Background Crohnʹs disease is a heterogeneous disorder for which NOD2 (CARD 15) has been identified as a susceptibility gene. We investigate the relation between NOD2 genotype and phenotypic characteristics of patients with Crohnʹs disease. Methods Hypotheses about the relation between NOD2 genotype and Crohnʹs disease phenotype were generated retrospectively from a group of 446 German patients with this disorder. Positive findings (p<0•10) were verified in prospectively established cohorts of 106 German and 55 Norwegian patients with Crohnʹs disease. All patients were genotyped for the main coding mutations in NOD2, denoted SNP8, SNP12, and SNP13, with Taqman technology.
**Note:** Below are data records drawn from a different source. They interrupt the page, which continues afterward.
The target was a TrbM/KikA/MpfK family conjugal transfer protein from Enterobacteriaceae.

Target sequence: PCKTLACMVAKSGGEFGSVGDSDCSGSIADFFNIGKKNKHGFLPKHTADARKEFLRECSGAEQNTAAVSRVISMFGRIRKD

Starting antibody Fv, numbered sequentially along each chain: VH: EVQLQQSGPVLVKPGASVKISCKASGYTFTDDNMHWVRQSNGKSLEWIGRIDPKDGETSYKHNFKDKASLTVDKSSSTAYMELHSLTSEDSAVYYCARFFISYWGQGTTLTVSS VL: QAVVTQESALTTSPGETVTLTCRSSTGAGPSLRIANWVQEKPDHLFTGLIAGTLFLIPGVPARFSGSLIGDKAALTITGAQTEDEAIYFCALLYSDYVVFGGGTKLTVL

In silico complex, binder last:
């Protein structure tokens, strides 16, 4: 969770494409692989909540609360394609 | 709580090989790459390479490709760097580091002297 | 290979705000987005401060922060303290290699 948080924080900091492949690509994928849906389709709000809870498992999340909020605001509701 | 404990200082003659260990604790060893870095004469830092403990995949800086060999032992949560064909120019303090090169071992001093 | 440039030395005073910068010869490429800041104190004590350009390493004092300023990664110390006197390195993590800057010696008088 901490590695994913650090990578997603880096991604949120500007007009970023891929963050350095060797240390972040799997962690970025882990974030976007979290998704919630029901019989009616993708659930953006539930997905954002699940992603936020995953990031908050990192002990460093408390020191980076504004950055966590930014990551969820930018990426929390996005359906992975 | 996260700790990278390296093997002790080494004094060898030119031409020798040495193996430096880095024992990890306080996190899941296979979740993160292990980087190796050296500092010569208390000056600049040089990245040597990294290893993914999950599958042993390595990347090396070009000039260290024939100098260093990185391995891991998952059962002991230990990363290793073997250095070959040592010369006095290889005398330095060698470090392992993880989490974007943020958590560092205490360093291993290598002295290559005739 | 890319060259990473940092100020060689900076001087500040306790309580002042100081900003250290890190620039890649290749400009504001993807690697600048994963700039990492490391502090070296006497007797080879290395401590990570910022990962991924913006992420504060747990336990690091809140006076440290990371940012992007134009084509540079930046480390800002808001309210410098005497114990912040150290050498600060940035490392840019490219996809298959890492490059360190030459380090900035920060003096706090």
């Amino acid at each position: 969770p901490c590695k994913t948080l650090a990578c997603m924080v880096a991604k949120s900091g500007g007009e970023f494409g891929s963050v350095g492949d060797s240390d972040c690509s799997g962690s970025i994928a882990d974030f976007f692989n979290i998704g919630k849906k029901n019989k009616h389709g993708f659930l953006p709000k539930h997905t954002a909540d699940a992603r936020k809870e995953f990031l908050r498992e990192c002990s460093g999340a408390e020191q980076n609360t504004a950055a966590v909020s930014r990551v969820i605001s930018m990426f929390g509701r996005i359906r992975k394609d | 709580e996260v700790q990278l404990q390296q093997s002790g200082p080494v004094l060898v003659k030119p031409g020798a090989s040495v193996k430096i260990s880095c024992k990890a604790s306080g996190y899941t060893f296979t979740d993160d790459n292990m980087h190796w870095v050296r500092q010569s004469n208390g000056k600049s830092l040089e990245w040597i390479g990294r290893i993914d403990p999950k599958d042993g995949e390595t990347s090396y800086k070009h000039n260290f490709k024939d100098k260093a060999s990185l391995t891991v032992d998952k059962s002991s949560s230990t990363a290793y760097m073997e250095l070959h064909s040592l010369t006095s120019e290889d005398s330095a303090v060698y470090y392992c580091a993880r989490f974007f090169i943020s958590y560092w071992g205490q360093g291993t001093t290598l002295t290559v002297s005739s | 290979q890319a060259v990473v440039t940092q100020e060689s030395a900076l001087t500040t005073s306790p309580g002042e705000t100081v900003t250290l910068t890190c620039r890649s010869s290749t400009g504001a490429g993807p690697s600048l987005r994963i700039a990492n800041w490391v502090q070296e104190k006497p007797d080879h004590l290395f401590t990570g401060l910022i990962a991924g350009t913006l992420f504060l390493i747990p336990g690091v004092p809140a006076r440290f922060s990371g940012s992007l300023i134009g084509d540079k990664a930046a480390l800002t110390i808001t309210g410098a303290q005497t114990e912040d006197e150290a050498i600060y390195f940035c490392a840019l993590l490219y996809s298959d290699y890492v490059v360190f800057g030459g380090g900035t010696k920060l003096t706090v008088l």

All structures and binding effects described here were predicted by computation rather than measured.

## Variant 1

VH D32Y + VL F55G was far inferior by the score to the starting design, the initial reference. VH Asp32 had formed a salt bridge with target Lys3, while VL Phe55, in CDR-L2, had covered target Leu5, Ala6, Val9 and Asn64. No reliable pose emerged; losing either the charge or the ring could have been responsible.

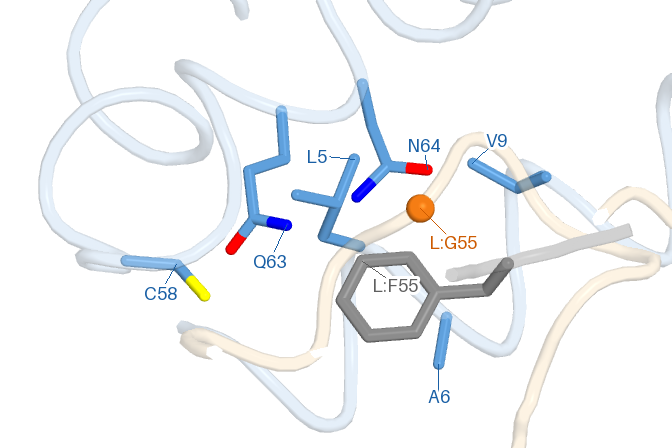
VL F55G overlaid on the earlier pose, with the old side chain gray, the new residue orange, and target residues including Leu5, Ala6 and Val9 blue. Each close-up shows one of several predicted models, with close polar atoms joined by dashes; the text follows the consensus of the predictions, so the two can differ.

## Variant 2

Findings In the retrospective cohort, six clinical characteristics showed noteworthy haplotype association: fistulising, ileal, left colonic and right colonic disease, stenosis, and resection. In the German prospective cohort, these haplotype associations could be replicated for ileal (p=0•006) and right colonic disease (p≤0•001). A similar trend was noted in the Norwegian patients. Interpretation We recorded a distinct relation between NOD2 genotype and phenotype of Crohnʹs disease. Test strategies with NOD2 variations to predict the clinical course of Crohnʹs disease could lead to the development of new therapeutic paradigms.